Many in the private sector have been laid off or are working reduced hours and have had their pay frozen or reduced. Many small businesses are struggling or have had to close down at great personal cost to owners and employees alike. Many seniors are on fixed incomes and with record low interest rates have seen their income decline or had to take additional risk to their capital to preserve income.
It is in this context that I write to you with regard to the Budget 2021. I attended the Budget Presentation on January 28 and have had only a short time since to review some of the details along with the ADRA Board Members. I am sure you will all agree that given an inflation rate of less than 1% a 5.2% increase in property taxes proposed by staff seems to be unreasonable. For many years now property taxes and the cost of running West Vancouver (driven mainly by increasing numbers of employees and salary costs) have increased well above the rate of inflation. This when the population of West Vancouver has been flat. Why?
The Public sector cannot just continue to download increasing costs through increased taxes onto Residents and Businesses. They need to seriously evaluate how to reduce these costs AND the burden on taxpayers. Unfortunately there seems to be nothing regarding the strategic objectives costed into this Budget to actually help our small businesses in West Vancouver.
Mr. McIsaac, on behalf of ADRA, has forwarded a list of questions to Mr. Bartlett related to the 2020 Budget that are relevant today and yet remain unanswered. Questions of the 2021 Budget were included in the list. In a phone call on Friday January 28 Mr. Bartlett, Chief Administrative Officer (CAO) undertook to provide a speedy response to these questions.

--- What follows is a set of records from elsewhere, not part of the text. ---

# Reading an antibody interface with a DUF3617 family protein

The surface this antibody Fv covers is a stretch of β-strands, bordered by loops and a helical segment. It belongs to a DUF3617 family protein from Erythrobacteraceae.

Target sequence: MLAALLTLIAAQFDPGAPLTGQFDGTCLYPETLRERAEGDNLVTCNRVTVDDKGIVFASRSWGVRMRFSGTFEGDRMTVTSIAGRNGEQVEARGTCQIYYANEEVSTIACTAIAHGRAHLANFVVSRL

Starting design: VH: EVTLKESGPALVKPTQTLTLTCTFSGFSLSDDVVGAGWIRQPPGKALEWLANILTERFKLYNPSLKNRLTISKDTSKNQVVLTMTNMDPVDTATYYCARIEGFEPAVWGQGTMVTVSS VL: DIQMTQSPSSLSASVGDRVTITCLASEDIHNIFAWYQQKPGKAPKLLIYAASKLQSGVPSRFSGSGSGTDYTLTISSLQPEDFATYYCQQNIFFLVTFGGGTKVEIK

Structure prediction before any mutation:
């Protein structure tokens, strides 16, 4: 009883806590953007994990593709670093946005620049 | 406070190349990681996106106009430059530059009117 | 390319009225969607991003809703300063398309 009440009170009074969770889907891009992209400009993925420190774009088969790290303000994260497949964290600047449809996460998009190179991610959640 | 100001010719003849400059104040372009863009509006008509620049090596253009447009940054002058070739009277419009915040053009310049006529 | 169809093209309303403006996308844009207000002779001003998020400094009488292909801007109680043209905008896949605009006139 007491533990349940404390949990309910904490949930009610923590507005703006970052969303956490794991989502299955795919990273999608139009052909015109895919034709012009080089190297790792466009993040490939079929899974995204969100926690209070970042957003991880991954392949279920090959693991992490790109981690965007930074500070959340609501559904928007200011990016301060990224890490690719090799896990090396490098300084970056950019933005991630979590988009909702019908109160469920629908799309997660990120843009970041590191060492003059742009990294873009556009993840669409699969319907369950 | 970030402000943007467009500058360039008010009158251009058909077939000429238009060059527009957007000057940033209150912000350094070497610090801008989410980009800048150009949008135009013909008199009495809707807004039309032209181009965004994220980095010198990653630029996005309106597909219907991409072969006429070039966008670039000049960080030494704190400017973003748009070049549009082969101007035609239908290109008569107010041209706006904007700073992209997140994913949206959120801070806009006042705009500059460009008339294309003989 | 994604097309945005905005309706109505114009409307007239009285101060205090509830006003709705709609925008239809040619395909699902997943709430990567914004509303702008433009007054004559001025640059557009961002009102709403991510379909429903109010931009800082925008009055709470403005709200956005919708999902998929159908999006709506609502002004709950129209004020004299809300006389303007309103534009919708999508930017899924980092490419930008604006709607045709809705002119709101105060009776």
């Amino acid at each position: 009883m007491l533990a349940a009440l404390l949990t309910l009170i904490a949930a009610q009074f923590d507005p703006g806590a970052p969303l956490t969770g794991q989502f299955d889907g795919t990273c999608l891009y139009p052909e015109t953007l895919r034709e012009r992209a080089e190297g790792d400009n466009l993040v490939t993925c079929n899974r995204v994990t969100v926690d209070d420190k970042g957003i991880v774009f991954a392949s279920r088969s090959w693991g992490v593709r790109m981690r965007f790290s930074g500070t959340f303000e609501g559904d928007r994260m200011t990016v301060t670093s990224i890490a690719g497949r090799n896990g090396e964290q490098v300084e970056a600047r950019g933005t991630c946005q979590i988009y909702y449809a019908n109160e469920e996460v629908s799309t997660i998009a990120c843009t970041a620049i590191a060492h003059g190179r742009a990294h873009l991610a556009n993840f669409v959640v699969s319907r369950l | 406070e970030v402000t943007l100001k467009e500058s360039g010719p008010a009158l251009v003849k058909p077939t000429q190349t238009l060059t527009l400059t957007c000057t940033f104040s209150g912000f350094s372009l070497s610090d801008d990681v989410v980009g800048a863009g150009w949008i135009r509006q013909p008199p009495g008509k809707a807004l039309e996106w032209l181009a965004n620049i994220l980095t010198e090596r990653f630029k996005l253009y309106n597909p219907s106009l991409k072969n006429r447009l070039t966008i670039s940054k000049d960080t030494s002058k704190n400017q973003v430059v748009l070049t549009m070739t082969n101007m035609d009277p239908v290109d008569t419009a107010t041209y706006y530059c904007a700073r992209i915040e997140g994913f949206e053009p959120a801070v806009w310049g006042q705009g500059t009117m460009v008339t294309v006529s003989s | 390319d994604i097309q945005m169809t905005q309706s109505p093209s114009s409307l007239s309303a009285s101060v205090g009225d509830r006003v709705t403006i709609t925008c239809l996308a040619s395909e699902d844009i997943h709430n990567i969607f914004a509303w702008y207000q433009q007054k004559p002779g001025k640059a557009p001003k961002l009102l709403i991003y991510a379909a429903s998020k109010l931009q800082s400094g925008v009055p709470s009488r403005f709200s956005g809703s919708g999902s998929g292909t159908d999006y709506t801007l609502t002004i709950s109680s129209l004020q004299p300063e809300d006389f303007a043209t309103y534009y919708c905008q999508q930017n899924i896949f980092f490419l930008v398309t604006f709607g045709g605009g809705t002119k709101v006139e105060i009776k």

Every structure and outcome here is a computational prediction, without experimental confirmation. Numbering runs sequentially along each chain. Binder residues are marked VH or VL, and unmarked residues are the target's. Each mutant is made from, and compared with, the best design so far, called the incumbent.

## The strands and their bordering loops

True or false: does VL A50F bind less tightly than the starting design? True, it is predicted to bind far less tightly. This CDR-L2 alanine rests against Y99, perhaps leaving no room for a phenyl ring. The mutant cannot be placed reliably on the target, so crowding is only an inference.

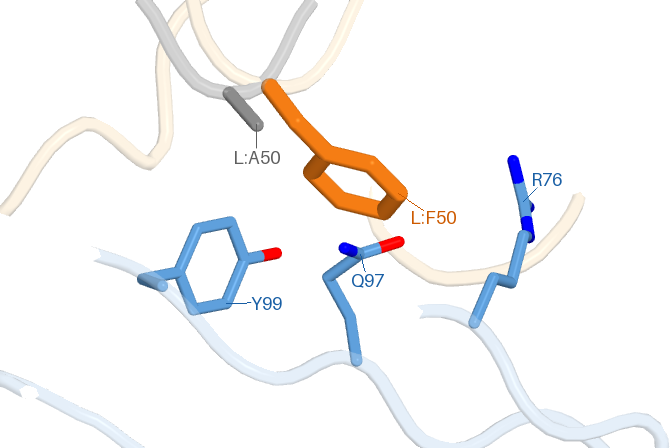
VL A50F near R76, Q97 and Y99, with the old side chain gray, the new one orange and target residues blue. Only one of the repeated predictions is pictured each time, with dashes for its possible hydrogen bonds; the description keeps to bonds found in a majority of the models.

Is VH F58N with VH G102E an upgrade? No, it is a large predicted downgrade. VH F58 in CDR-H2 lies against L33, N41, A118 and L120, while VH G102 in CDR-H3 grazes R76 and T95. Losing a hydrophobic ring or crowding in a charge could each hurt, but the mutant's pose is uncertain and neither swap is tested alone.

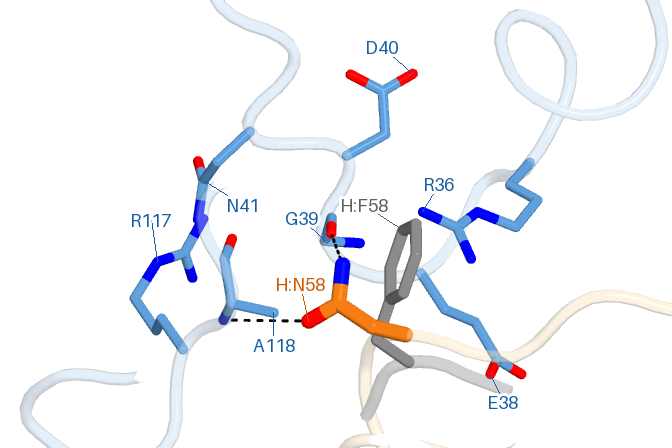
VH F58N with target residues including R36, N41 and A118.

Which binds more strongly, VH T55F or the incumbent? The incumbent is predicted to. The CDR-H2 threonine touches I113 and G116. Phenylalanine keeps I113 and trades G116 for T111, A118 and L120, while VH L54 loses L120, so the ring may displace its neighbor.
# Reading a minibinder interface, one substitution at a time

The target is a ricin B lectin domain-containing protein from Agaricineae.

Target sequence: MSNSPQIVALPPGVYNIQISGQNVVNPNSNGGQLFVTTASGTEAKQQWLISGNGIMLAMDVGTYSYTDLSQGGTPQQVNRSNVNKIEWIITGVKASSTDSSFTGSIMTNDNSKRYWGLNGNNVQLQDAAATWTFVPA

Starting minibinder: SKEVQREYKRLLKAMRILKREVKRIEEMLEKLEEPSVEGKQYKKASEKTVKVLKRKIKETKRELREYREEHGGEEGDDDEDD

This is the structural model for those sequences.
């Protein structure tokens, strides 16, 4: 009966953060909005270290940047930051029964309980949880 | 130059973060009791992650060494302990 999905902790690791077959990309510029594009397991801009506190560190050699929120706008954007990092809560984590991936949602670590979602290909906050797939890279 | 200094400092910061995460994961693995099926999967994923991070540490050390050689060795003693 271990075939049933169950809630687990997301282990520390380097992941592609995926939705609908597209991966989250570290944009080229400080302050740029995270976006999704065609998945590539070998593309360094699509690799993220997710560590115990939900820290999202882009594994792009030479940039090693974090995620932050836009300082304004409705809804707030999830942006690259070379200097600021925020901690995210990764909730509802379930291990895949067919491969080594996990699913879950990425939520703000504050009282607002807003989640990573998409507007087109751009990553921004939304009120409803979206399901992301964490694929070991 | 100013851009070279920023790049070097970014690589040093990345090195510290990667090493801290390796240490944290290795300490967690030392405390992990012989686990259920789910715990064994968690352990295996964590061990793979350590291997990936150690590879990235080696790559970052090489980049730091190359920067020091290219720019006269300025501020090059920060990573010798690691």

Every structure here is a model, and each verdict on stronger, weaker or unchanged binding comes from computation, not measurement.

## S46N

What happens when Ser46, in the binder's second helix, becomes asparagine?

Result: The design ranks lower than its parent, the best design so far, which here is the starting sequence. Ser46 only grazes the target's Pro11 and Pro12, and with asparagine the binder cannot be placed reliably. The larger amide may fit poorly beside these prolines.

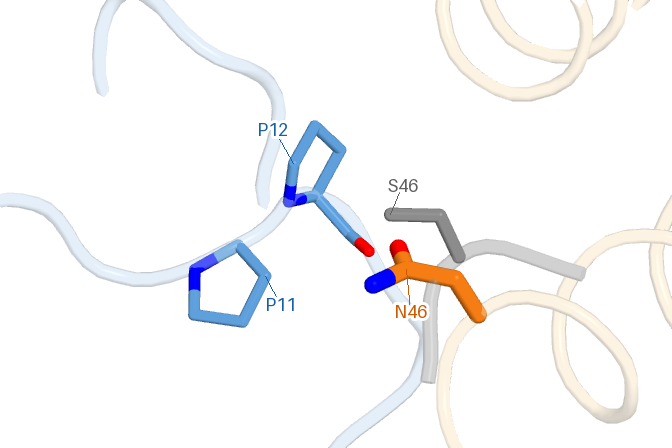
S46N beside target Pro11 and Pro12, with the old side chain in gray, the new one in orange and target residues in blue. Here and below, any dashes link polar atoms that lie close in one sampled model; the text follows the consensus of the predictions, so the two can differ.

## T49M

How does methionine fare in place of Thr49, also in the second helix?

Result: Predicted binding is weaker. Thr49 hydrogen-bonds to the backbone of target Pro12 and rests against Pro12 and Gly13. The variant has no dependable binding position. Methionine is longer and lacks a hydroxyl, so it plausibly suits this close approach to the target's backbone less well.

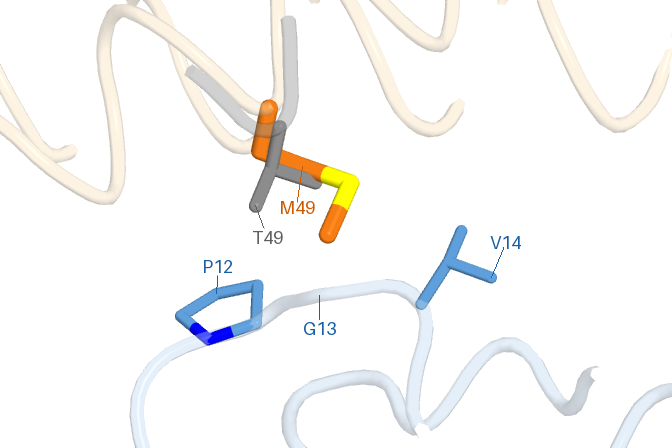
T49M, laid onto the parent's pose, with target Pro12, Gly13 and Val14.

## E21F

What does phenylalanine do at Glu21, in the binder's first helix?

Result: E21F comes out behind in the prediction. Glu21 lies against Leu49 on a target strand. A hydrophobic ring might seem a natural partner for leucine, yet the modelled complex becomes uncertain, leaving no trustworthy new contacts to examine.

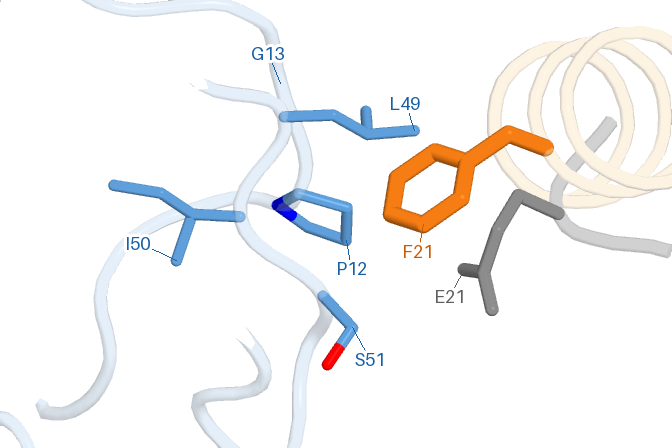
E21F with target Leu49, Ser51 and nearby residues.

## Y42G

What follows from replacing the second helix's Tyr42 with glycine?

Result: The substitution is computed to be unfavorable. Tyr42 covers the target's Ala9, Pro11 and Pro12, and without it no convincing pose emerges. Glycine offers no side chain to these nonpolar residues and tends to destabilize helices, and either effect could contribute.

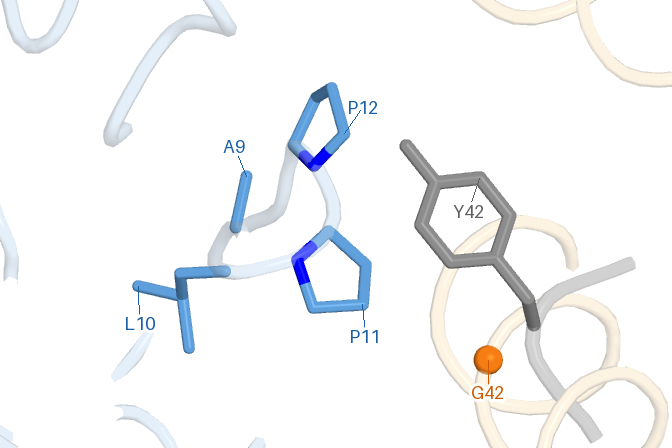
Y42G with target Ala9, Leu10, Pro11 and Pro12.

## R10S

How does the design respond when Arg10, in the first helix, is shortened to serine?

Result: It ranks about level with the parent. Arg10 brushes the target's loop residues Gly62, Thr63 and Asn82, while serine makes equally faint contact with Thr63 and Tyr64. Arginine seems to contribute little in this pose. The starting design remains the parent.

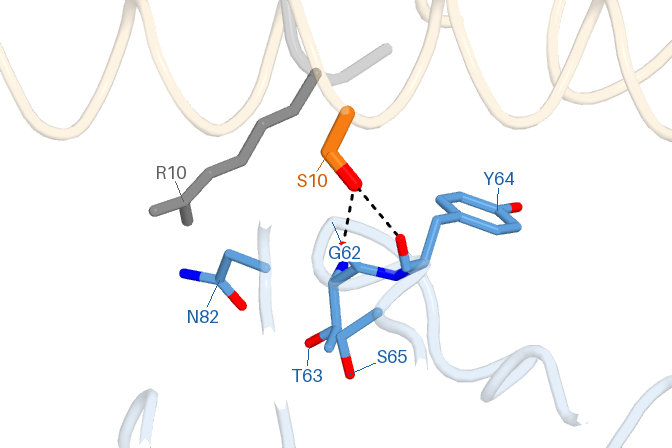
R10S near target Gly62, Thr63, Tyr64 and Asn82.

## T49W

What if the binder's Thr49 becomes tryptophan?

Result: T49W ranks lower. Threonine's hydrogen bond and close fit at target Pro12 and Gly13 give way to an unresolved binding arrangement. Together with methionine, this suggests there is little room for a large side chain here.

In addition to the concern about the 5.2% proposed property tax increase (and this does not include any increases re Translink, School Taxes and Utilities usage) ADRA has the following concerns:
a) Costs are proposed to increase 6.3% or $6.3 million. $1.4 million of this relates to adding 13 new full time staff. We cannot continue adding staff especially when our population is not growing. Surely we should be freezing recruitment and reallocating staff from under resourced areas to areas where more staff are required. In addition we should be at least freezing salaries for non-union staff and management. We cannot continue to see salary and benefit costs rise
b) Revenues include $4 million of a one-time $5 million Grant from the Province of BC related to COVID Safe Restart. $4 million has also been added to expenses. The BC Government provided guidance to CAO’s as to what is considered as eligible costs under the program and the money can be used in 2020, 2021 or 2022 in respect of:
1. Addressing revenue shortfalls.
2. Facility reopening and operating costs.
3. Emergency planning and response costs.
4. By-law enforcement and protective services like fire and police.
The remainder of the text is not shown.